(Dataset items)
· · ·
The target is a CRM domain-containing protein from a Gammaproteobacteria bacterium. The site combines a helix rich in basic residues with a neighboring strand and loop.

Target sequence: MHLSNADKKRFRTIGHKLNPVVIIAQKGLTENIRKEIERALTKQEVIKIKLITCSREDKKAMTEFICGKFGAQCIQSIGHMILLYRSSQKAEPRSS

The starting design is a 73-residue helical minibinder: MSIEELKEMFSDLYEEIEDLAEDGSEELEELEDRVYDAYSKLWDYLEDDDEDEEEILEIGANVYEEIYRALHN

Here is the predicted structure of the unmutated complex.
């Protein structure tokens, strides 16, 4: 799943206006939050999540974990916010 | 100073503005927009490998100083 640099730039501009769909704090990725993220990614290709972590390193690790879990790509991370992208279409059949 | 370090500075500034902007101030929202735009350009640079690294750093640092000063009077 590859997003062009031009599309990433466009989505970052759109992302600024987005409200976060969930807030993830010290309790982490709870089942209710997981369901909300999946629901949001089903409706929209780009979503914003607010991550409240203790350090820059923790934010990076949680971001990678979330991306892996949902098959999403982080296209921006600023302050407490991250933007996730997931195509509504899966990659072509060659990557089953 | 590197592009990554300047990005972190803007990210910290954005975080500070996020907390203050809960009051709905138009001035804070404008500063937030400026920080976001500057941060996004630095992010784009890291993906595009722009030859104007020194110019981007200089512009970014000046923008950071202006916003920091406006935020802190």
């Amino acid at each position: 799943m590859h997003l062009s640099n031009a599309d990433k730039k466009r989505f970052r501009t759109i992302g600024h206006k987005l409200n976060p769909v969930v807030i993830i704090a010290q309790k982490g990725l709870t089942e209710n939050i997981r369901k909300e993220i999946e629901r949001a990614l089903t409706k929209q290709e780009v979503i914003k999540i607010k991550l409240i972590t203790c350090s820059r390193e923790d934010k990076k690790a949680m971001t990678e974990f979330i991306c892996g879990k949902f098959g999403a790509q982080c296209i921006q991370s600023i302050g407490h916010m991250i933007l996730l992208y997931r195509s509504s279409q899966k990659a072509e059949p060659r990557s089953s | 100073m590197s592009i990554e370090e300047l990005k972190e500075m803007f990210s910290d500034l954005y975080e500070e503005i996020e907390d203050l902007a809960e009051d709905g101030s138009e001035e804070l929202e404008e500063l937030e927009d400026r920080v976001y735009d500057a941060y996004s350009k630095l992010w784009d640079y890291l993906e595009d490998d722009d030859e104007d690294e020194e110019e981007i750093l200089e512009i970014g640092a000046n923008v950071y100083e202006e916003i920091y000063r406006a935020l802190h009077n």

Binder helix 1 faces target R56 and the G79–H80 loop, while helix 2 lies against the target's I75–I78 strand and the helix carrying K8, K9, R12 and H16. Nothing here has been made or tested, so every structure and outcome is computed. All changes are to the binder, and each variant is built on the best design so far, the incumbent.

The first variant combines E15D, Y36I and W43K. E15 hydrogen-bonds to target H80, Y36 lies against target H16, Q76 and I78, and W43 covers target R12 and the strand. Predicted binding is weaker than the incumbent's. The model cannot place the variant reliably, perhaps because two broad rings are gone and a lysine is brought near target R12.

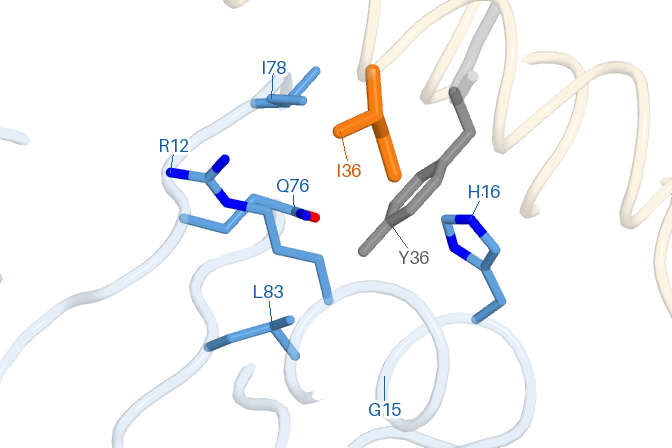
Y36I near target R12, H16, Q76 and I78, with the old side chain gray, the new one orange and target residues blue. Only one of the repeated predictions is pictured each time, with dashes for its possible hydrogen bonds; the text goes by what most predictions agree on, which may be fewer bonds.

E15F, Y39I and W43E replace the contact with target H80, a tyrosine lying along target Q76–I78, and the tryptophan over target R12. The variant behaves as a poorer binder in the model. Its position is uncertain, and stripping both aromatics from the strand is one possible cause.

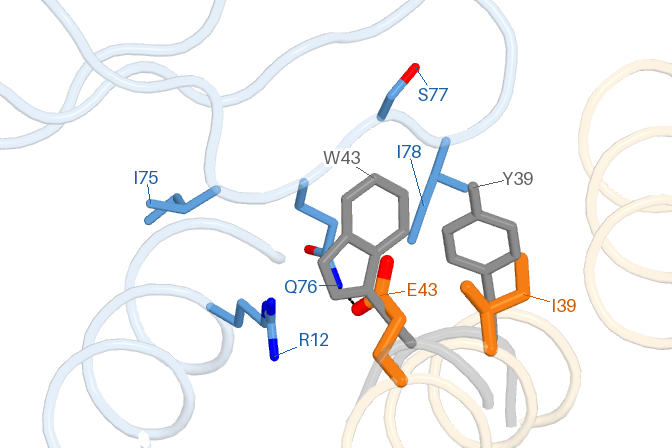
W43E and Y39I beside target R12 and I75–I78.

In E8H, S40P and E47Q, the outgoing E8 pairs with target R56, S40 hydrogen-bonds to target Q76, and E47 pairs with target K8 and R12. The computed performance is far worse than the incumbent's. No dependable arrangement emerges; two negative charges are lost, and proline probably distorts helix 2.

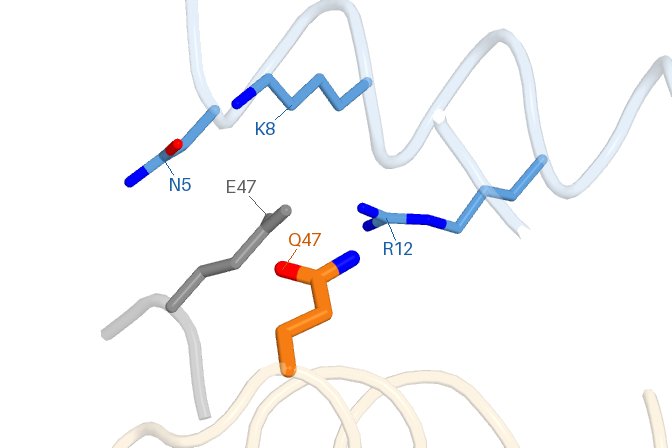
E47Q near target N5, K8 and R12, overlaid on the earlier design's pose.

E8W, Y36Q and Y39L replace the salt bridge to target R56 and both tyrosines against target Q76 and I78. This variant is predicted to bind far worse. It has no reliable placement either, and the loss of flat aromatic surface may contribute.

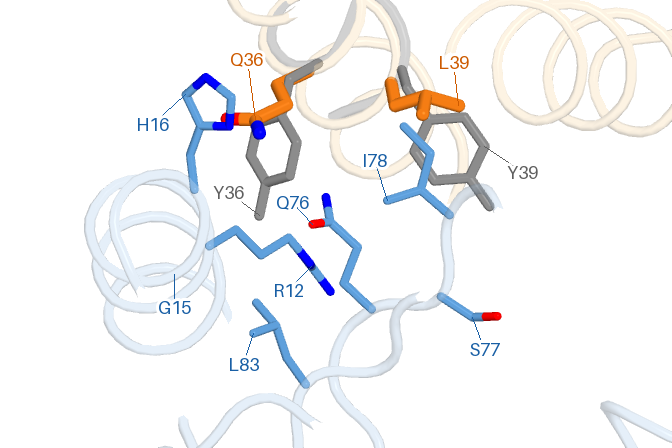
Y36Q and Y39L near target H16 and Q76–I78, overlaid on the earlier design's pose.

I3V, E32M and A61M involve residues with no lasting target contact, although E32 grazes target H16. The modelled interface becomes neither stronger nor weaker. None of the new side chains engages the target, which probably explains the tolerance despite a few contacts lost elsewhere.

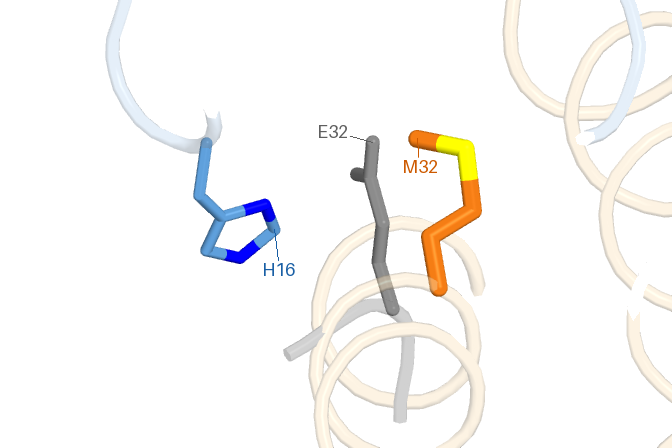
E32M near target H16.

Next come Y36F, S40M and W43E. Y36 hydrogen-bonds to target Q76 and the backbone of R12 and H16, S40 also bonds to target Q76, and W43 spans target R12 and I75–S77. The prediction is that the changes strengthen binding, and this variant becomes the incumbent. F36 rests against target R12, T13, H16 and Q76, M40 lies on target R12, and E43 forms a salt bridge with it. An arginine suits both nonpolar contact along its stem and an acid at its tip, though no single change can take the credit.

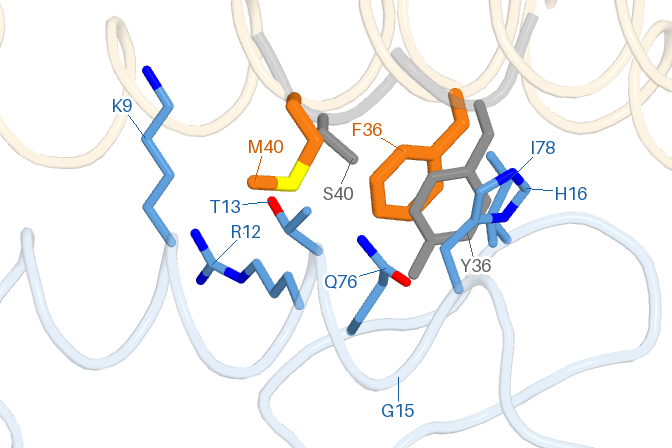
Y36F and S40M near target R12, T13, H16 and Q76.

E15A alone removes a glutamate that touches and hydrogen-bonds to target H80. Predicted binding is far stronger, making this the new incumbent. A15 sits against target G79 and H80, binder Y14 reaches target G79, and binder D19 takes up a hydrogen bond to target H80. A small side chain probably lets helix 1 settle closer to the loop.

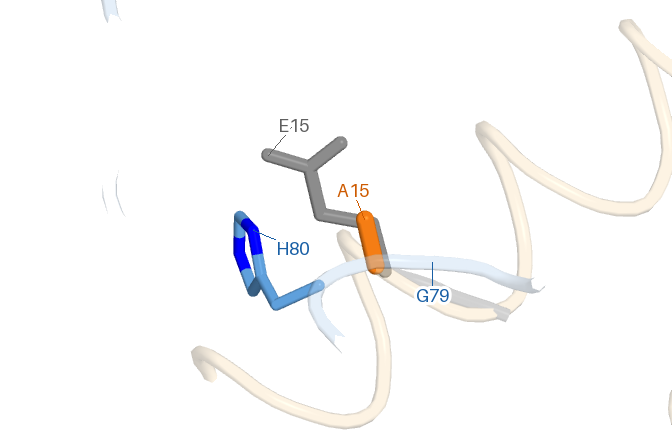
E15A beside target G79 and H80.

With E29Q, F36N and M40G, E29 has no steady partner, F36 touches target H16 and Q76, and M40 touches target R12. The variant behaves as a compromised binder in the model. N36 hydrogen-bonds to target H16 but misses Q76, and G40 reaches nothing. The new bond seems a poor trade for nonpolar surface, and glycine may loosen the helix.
· · ·
## Work item
Reproduce the complete set of records verbatim and omit the pictures.

## Problem solution
The target is a CRM domain-containing protein from a Gammaproteobacteria bacterium. The site combines a helix rich in basic residues with a neighboring strand and loop.

Target sequence: MHLSNADKKRFRTIGHKLNPVVIIAQKGLTENIRKEIERALTKQEVIKIKLITCSREDKKAMTEFICGKFGAQCIQSIGHMILLYRSSQKAEPRSS

The starting design is a 73-residue helical minibinder: MSIEELKEMFSDLYEEIEDLAEDGSEELEELEDRVYDAYSKLWDYLEDDDEDEEEILEIGANVYEEIYRALHN

Here is the predicted structure of the unmutated complex.
């Protein structure tokens, strides 16, 4: 799943206006939050999540974990916010 | 100073503005927009490998100083 640099730039501009769909704090990725993220990614290709972590390193690790879990790509991370992208279409059949 | 370090500075500034902007101030929202735009350009640079690294750093640092000063009077 590859997003062009031009599309990433466009989505970052759109992302600024987005409200976060969930807030993830010290309790982490709870089942209710997981369901909300999946629901949001089903409706929209780009979503914003607010991550409240203790350090820059923790934010990076949680971001990678979330991306892996949902098959999403982080296209921006600023302050407490991250933007996730997931195509509504899966990659072509060659990557089953 | 590197592009990554300047990005972190803007990210910290954005975080500070996020907390203050809960009051709905138009001035804070404008500063937030400026920080976001500057941060996004630095992010784009890291993906595009722009030859104007020194110019981007200089512009970014000046923008950071202006916003920091406006935020802190």
């Amino acid at each position: 799943m590859h997003l062009s640099n031009a599309d990433k730039k466009r989505f970052r501009t759109i992302g600024h206006k987005l409200n976060p769909v969930v807030i993830i704090a010290q309790k982490g990725l709870t089942e209710n939050i997981r369901k909300e993220i999946e629901r949001a990614l089903t409706k929209q290709e780009v979503i914003k999540i607010k991550l409240i972590t203790c350090s820059r390193e923790d934010k990076k690790a949680m971001t990678e974990f979330i991306c892996g879990k949902f098959g999403a790509q982080c296209i921006q991370s600023i302050g407490h916010m991250i933007l996730l992208y997931r195509s509504s279409q899966k990659a072509e059949p060659r990557s089953s | 100073m590197s592009i990554e370090e300047l990005k972190e500075m803007f990210s910290d500034l954005y975080e500070e503005i996020e907390d203050l902007a809960e009051d709905g101030s138009e001035e804070l929202e404008e500063l937030e927009d400026r920080v976001y735009d500057a941060y996004s350009k630095l992010w784009d640079y890291l993906e595009d490998d722009d030859e104007d690294e020194e110019e981007i750093l200089e512009i970014g640092a000046n923008v950071y100083e202006e916003i920091y000063r406006a935020l802190h009077n």

Binder helix 1 faces target R56 and the G79–H80 loop, while helix 2 lies against the target's I75–I78 strand and the helix carrying K8, K9, R12 and H16. Nothing here has been made or tested, so every structure and outcome is computed. All changes are to the binder, and each variant is built on the best design so far, the incumbent.

The first variant combines E15D, Y36I and W43K. E15 hydrogen-bonds to target H80, Y36 lies against target H16, Q76 and I78, and W43 covers target R12 and the strand. Predicted binding is weaker than the incumbent's. The model cannot place the variant reliably, perhaps because two broad rings are gone and a lysine is brought near target R12.

Y36I near target R12, H16, Q76 and I78, with the old side chain gray, the new one orange and target residues blue. Only one of the repeated predictions is pictured each time, with dashes for its possible hydrogen bonds; the text goes by what most predictions agree on, which may be fewer bonds.

E15F, Y39I and W43E replace the contact with target H80, a tyrosine lying along target Q76–I78, and the tryptophan over target R12. The variant behaves as a poorer binder in the model. Its position is uncertain, and stripping both aromatics from the strand is one possible cause.

W43E and Y39I beside target R12 and I75–I78.

In E8H, S40P and E47Q, the outgoing E8 pairs with target R56, S40 hydrogen-bonds to target Q76, and E47 pairs with target K8 and R12. The computed performance is far worse than the incumbent's. No dependable arrangement emerges; two negative charges are lost, and proline probably distorts helix 2.

E47Q near target N5, K8 and R12, overlaid on the earlier design's pose.

E8W, Y36Q and Y39L replace the salt bridge to target R56 and both tyrosines against target Q76 and I78. This variant is predicted to bind far worse. It has no reliable placement either, and the loss of flat aromatic surface may contribute.

Y36Q and Y39L near target H16 and Q76–I78, overlaid on the earlier design's pose.

I3V, E32M and A61M involve residues with no lasting target contact, although E32 grazes target H16. The modelled interface becomes neither stronger nor weaker. None of the new side chains engages the target, which probably explains the tolerance despite a few contacts lost elsewhere.

E32M near target H16.

Next come Y36F, S40M and W43E. Y36 hydrogen-bonds to target Q76 and the backbone of R12 and H16, S40 also bonds to target Q76, and W43 spans target R12 and I75–S77. The prediction is that the changes strengthen binding, and this variant becomes the incumbent. F36 rests against target R12, T13, H16 and Q76, M40 lies on target R12, and E43 forms a salt bridge with it. An arginine suits both nonpolar contact along its stem and an acid at its tip, though no single change can take the credit.

Y36F and S40M near target R12, T13, H16 and Q76.

E15A alone removes a glutamate that touches and hydrogen-bonds to target H80. Predicted binding is far stronger, making this the new incumbent. A15 sits against target G79 and H80, binder Y14 reaches target G79, and binder D19 takes up a hydrogen bond to target H80. A small side chain probably lets helix 1 settle closer to the loop.

E15A beside target G79 and H80.

With E29Q, F36N and M40G, E29 has no steady partner, F36 touches target H16 and Q76, and M40 touches target R12. The variant behaves as a compromised binder in the model. N36 hydrogen-bonds to target H16 but misses Q76, and G40 reaches nothing. The new bond seems a poor trade for nonpolar surface, and glycine may loosen the helix.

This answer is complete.